The compartmentalization of cells ensures a highly specific distribution of nucleic acids, proteins and metabolites. At the same time, intracellular compartments must communicate and exchange molecules. Two major systems enable exchange between compartments: compartmental gates and contact sites. While compartmental gates mediate the selective partitioning of molecules between cytoplasm and organelles or within a membrane, contact sites represent direct physical connections between compartment-enclosing membranes. Thus, within living cells, compartmental gates and contact sites represent two complementary systems, which functionally cooperate or directly interact with each other to coordinate compartmentalized processes. This SFB-initiative is committed to addressing the role of compartmental gates and contact sites in cellular organization and physiology. We aim to understand how they achieve a selective distribution of molecules and thus functionally define and diversify cellular compartments.
Investigation of the compositional, positional and functional heterogeneity of MICOS clusters in single mammalian cells (P01)

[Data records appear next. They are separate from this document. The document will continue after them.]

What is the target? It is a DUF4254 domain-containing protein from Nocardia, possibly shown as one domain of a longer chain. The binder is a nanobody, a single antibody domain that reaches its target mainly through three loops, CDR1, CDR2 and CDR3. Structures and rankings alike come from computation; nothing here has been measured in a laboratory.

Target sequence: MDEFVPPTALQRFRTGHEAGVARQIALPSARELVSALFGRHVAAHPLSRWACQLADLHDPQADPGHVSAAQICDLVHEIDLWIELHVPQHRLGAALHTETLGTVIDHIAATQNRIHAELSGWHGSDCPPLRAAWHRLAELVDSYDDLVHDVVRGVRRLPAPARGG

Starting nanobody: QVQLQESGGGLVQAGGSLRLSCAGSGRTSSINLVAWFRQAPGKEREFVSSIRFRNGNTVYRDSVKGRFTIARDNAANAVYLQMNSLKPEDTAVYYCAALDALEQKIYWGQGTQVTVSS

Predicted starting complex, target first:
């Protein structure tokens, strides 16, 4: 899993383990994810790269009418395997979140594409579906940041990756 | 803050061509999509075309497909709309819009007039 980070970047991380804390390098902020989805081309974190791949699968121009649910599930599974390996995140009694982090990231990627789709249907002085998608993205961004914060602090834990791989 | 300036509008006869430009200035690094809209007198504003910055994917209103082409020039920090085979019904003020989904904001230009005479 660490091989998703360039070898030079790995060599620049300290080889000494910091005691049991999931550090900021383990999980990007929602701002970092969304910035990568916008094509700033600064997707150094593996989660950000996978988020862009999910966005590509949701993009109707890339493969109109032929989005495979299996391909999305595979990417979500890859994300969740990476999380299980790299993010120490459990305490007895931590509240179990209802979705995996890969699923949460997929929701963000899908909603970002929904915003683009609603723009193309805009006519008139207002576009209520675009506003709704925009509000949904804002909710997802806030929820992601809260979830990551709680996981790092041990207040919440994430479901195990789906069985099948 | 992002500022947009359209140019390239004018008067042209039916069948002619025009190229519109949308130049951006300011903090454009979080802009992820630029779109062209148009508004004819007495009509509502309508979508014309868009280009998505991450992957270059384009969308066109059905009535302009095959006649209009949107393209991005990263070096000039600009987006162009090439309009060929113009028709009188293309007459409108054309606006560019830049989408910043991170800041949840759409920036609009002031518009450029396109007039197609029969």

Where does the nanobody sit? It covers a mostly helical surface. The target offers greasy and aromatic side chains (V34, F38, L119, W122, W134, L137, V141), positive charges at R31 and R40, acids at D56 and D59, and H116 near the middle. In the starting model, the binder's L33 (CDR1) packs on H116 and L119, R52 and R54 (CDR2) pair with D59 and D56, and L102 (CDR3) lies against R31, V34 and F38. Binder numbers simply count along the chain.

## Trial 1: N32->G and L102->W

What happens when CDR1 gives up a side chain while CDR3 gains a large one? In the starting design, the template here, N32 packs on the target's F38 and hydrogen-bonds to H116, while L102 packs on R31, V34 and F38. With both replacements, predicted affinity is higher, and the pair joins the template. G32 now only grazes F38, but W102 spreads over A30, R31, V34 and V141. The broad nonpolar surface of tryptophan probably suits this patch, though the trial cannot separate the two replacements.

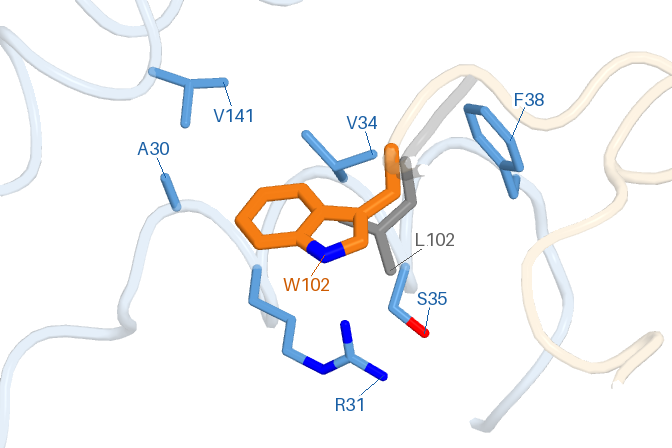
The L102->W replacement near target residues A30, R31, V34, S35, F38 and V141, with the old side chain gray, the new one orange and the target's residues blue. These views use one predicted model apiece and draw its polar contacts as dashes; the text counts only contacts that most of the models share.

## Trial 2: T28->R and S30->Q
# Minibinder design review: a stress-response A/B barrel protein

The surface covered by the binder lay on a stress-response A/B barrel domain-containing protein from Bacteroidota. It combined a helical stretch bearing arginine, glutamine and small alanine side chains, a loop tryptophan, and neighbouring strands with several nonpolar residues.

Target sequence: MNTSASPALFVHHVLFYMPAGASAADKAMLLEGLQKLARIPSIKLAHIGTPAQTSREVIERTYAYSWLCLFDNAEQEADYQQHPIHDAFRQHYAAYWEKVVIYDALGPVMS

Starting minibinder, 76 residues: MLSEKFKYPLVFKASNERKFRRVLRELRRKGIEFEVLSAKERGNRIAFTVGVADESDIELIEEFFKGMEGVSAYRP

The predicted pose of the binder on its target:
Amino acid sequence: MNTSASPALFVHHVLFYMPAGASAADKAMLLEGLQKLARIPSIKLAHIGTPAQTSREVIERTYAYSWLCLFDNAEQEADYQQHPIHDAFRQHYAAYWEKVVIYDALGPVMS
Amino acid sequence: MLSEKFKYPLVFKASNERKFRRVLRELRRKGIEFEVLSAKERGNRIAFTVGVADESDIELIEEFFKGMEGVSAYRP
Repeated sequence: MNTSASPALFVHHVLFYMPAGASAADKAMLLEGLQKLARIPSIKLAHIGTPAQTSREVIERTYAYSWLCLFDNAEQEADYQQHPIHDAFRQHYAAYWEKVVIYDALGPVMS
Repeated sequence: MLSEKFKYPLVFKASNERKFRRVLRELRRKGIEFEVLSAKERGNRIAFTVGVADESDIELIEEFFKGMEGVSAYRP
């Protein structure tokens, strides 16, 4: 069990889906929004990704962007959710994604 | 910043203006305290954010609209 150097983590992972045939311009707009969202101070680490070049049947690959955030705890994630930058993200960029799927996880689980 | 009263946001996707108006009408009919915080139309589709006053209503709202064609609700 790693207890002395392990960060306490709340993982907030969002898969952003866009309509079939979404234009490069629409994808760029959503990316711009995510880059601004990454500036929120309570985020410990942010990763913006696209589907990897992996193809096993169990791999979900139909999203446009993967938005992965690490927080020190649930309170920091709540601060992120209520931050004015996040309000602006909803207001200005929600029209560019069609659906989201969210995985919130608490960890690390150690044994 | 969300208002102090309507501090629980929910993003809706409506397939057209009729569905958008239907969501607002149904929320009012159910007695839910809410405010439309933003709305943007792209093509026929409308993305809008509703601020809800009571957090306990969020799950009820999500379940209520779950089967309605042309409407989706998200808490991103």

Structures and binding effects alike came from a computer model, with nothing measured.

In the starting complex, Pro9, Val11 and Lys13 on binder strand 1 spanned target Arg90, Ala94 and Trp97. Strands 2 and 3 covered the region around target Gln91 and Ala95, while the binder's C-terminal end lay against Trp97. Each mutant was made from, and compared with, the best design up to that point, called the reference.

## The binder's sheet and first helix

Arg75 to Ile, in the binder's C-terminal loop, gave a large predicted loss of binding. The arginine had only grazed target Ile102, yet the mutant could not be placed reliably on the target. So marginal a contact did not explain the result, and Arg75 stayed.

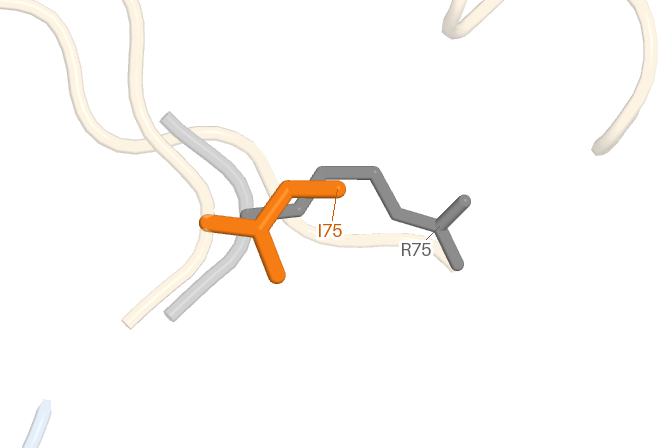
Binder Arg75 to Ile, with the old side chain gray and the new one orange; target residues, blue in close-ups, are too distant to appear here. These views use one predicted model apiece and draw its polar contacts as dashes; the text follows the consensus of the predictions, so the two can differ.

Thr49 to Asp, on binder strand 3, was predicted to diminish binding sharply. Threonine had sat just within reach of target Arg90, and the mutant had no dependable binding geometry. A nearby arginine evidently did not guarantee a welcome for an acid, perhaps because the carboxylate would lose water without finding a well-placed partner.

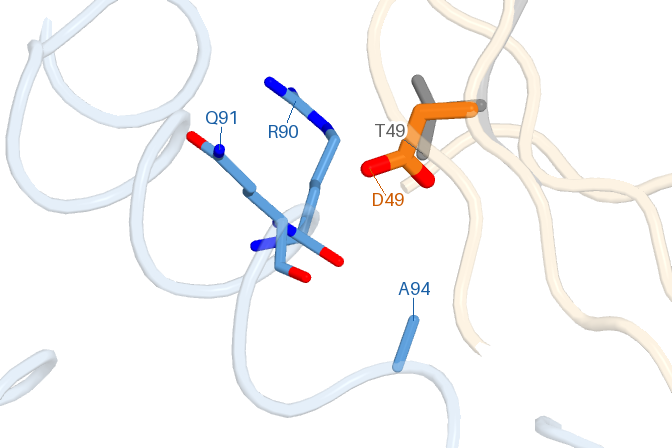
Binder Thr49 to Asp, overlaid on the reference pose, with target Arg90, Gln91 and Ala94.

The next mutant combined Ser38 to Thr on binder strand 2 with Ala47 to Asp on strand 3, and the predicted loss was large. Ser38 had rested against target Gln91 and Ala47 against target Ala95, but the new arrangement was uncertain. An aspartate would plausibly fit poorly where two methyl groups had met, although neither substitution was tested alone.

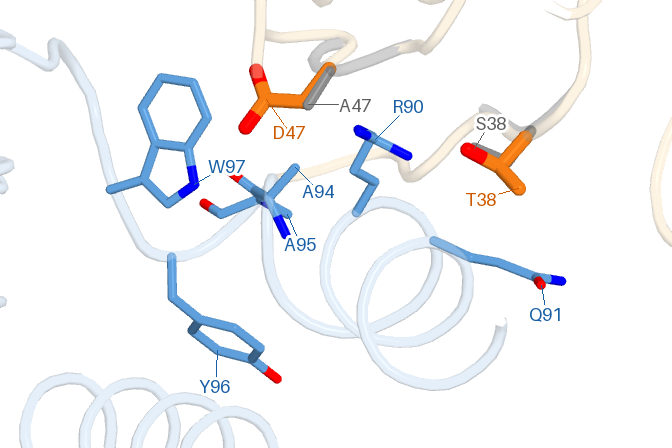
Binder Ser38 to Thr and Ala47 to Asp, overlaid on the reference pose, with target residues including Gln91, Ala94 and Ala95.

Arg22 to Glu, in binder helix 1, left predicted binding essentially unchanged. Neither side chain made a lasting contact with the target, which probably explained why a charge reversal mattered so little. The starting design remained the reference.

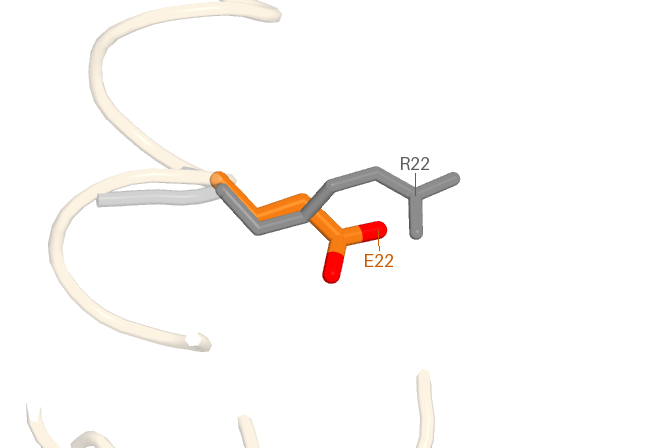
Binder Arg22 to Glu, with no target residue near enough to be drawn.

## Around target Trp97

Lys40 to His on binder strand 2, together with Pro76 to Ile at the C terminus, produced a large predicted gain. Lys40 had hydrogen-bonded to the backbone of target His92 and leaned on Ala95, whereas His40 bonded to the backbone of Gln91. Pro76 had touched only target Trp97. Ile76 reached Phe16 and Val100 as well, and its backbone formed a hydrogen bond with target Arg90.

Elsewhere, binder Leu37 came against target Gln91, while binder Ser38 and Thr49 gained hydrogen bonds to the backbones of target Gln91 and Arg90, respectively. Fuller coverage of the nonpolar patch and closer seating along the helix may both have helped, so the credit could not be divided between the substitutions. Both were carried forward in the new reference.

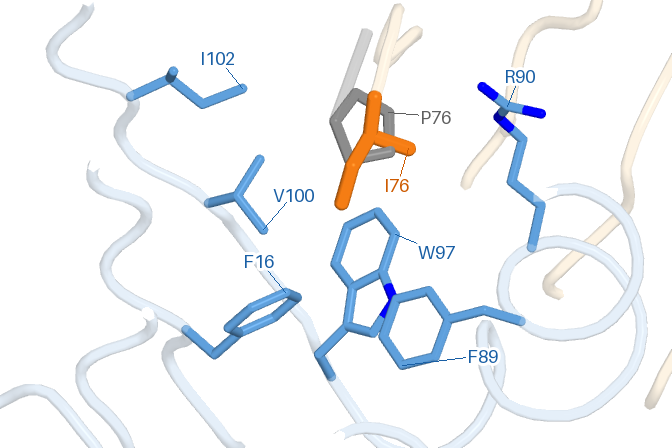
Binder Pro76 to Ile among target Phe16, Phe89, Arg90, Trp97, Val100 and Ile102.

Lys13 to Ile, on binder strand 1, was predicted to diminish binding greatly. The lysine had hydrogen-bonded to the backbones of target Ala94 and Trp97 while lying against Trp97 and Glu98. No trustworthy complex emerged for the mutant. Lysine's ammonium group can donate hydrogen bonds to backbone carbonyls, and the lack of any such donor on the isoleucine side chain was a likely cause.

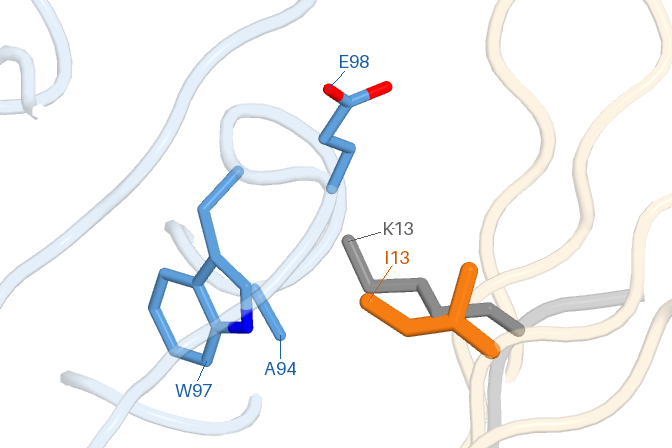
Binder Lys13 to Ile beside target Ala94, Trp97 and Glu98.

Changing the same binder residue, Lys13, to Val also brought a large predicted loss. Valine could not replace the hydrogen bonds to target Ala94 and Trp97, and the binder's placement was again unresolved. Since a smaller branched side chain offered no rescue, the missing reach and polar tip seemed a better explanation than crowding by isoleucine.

The mitochondrial contact site and cristae organizing system (MICOS) is a large multi-subunit complex in the inner membrane of mitochondria that is required for the maintenance of cristae junctions and that connects the mitochondrial inner membrane to outer membrane proteins. This project aims to investigate the compositional and functional heterogeneity of MICOS clusters with respect to their sub-mitochondrial localizations using optical nanoscopy and electron microscopy.